**What needs to be done**
The data below holds the lines to copy: everything from the line containing "## Target and starting design" to the line containing "16, 4: 159970990171689109829900409710009125940061799966", both ends included, set down exactly.

**Given records**

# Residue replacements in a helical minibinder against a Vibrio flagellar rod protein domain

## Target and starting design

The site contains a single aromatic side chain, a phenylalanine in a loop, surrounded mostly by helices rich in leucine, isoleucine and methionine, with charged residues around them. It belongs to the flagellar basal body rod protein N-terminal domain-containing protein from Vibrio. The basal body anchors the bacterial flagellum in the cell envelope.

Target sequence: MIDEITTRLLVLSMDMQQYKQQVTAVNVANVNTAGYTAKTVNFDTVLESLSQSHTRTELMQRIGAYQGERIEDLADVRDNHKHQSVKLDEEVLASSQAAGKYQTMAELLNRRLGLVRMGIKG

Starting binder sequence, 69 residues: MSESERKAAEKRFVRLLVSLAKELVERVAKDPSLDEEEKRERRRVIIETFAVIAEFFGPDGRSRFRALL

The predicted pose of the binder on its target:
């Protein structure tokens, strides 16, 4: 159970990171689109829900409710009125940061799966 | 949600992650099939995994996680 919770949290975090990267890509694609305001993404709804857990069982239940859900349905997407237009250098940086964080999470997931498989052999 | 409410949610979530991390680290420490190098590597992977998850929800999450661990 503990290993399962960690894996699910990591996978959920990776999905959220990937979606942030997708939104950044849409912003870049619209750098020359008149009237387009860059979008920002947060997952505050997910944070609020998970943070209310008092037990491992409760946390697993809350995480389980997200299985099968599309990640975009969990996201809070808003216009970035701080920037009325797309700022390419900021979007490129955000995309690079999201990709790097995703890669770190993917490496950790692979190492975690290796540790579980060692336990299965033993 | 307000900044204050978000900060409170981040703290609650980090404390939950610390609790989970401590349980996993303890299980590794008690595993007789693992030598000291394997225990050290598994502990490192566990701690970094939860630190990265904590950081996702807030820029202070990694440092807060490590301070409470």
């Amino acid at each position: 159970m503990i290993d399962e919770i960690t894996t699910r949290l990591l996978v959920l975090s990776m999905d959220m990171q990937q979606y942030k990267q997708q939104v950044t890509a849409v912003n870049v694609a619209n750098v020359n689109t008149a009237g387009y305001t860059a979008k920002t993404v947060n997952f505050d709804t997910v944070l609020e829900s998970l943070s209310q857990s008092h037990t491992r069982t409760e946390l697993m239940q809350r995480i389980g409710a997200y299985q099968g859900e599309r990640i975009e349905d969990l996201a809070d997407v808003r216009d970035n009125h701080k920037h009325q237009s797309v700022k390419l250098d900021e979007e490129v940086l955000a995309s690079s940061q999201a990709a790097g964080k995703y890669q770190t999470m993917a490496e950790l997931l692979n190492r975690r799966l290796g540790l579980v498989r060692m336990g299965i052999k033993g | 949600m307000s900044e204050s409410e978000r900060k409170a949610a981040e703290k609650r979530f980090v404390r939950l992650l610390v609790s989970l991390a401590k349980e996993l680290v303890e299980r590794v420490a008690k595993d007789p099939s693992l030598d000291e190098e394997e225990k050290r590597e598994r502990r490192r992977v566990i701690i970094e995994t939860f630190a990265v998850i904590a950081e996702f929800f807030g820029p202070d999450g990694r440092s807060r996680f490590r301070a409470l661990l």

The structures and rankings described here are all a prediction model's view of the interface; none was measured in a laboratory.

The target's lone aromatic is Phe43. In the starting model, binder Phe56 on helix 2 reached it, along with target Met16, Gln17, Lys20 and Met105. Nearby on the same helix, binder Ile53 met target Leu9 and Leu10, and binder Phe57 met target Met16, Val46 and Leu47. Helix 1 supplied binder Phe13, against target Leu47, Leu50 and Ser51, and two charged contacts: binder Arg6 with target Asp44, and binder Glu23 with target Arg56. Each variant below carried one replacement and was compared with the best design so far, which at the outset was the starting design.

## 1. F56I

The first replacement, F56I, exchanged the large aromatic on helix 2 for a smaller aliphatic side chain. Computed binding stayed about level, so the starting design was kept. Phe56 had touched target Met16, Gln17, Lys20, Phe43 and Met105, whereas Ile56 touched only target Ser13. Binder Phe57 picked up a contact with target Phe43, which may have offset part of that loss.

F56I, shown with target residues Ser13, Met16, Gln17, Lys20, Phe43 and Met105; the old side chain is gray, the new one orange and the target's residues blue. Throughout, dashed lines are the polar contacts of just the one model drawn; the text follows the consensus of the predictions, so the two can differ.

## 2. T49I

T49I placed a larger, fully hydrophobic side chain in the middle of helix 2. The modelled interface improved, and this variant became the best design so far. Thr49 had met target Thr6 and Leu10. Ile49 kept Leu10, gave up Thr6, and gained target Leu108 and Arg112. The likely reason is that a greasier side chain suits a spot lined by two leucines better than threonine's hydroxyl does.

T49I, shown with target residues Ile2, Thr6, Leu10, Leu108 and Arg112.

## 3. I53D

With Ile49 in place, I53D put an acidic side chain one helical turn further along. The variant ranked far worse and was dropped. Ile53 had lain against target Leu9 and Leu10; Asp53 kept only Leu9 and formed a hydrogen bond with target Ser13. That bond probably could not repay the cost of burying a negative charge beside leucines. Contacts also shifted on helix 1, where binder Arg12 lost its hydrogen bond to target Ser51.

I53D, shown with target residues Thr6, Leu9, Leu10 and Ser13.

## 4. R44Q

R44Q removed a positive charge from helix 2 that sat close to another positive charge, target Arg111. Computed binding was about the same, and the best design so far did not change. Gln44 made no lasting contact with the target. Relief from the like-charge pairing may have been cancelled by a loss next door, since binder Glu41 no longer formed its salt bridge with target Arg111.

==

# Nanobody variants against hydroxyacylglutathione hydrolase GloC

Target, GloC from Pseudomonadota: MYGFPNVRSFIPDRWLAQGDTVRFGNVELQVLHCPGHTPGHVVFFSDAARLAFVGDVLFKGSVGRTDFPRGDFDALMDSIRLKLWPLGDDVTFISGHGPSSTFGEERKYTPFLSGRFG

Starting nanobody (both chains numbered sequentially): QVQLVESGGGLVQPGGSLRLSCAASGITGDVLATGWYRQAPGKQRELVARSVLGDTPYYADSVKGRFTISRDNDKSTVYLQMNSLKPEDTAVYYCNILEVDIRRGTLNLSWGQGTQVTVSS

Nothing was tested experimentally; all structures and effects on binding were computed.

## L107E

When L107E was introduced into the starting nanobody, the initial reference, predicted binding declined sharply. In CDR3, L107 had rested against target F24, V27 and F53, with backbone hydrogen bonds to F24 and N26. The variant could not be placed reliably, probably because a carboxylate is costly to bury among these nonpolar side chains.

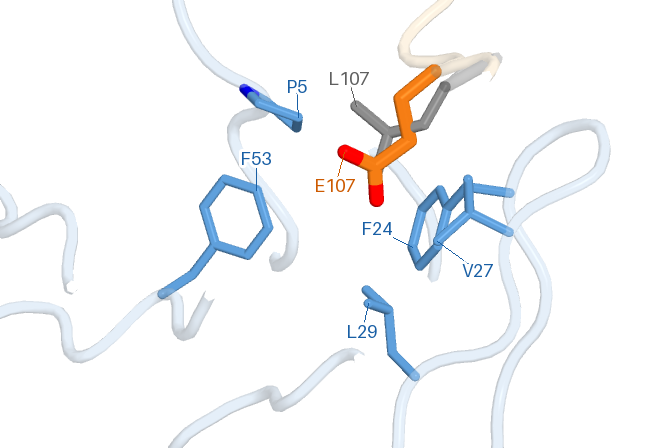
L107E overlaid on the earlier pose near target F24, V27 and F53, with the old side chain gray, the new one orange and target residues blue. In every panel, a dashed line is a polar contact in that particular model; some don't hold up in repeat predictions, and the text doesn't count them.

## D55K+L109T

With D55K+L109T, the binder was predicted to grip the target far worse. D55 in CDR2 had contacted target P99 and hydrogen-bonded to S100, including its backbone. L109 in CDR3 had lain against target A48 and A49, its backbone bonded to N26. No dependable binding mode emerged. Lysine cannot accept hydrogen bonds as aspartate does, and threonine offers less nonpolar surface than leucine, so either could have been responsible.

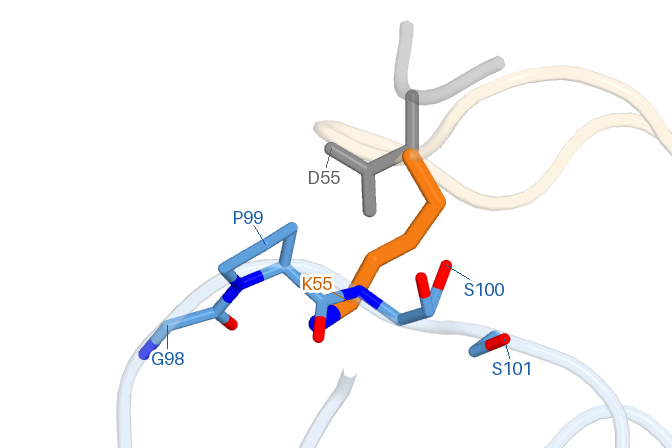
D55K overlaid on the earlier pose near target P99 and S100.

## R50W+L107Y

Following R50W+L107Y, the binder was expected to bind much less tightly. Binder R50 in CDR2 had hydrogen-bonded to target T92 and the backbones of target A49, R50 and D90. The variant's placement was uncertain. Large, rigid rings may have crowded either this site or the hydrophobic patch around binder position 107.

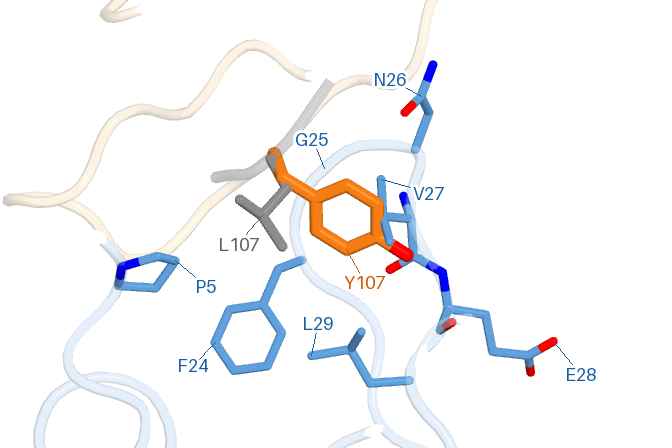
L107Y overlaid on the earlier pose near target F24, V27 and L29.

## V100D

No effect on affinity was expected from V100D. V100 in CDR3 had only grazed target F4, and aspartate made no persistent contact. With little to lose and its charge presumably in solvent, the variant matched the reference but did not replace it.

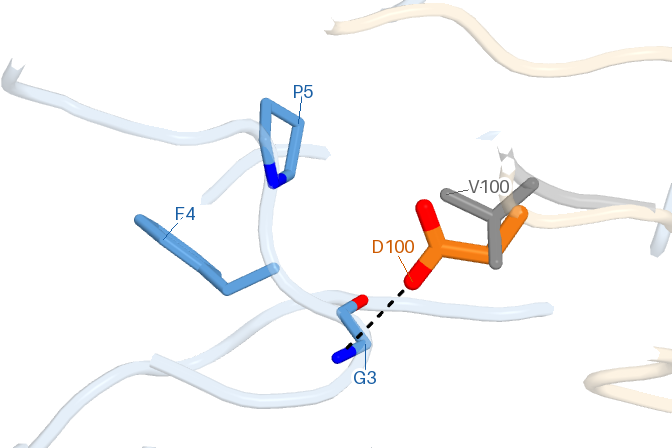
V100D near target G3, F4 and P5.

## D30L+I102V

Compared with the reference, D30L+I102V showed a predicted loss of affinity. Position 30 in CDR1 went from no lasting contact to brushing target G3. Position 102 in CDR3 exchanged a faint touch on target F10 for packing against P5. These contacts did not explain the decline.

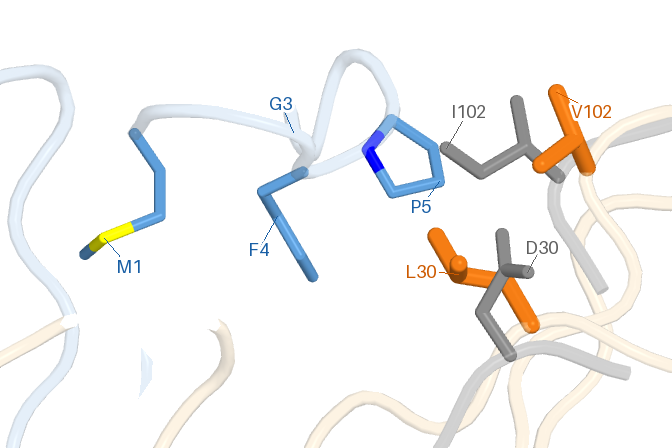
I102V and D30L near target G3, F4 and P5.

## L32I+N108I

==

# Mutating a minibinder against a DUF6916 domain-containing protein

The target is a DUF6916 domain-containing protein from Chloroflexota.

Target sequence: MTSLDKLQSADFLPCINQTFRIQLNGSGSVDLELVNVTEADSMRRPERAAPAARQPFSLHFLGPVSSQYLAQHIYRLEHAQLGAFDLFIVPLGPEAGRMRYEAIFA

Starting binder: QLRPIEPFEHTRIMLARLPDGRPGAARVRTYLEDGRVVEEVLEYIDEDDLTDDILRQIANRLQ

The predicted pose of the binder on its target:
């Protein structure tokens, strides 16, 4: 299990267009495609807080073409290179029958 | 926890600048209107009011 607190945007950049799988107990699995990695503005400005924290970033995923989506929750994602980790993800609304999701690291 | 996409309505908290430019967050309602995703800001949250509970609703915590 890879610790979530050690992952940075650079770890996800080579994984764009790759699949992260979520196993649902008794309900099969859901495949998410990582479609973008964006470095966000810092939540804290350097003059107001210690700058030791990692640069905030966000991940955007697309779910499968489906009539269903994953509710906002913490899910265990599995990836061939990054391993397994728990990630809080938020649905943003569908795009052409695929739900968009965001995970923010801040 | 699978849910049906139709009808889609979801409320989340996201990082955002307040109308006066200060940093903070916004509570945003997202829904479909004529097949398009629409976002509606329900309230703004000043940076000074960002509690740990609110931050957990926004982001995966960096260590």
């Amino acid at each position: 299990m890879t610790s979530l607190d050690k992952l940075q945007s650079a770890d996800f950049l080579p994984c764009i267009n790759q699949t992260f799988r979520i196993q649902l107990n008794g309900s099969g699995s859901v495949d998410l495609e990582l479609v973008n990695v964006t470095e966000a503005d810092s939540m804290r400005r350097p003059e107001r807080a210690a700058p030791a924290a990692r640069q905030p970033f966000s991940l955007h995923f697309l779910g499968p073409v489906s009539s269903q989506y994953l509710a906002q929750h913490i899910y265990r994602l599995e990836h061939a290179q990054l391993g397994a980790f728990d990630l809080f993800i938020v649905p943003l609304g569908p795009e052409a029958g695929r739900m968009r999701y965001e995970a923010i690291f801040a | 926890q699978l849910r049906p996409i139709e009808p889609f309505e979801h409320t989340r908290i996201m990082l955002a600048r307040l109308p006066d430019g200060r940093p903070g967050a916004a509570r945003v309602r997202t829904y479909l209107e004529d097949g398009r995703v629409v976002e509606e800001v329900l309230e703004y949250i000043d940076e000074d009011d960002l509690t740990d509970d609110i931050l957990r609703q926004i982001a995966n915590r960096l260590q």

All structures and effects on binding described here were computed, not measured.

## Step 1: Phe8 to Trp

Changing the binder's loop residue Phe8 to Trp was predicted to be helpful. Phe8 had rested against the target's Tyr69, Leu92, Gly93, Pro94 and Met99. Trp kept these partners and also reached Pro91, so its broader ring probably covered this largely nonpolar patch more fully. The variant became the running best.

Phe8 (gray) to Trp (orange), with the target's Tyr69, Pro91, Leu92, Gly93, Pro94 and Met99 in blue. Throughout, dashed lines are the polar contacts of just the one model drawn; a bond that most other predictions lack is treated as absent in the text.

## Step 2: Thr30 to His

**Output of the exercise**
## Target and starting design

The site contains a single aromatic side chain, a phenylalanine in a loop, surrounded mostly by helices rich in leucine, isoleucine and methionine, with charged residues around them. It belongs to the flagellar basal body rod protein N-terminal domain-containing protein from Vibrio. The basal body anchors the bacterial flagellum in the cell envelope.

Target sequence: MIDEITTRLLVLSMDMQQYKQQVTAVNVANVNTAGYTAKTVNFDTVLESLSQSHTRTELMQRIGAYQGERIEDLADVRDNHKHQSVKLDEEVLASSQAAGKYQTMAELLNRRLGLVRMGIKG

Starting binder sequence, 69 residues: MSESERKAAEKRFVRLLVSLAKELVERVAKDPSLDEEEKRERRRVIIETFAVIAEFFGPDGRSRFRALL

The predicted pose of the binder on its target:
């Protein structure tokens, strides 16, 4: 159970990171689109829900409710009125940061799966 | 949600992650099939995994996680 919770949290975090990267890509694609305001993404709804857990069982239940859900349905997407237009250098940086964080999470997931498989052999 | 409410949610979530991390680290420490190098590597992977998850929800999450661990 503990290993399962960690894996699910990591996978959920990776999905959220990937979606942030997708939104950044849409912003870049619209750098020359008149009237387009860059979008920002947060997952505050997910944070609020998970943070209310008092037990491992409760946390697993809350995480389980997200299985099968599309990640975009969990996201809070808003216009970035701080920037009325797309700022390419900021979007490129955000995309690079999201990709790097995703890669770190993917490496950790692979190492975690290796540790579980060692336990299965033993 | 307000900044204050978000900060409170981040703290609650980090404390939950610390609790989970401590349980996993303890299980590794008690595993007789693992030598000291394997225990050290598994502990490192566990701690970094939860630190990265904590950081996702807030820029202070990694440092807060490590301070409470």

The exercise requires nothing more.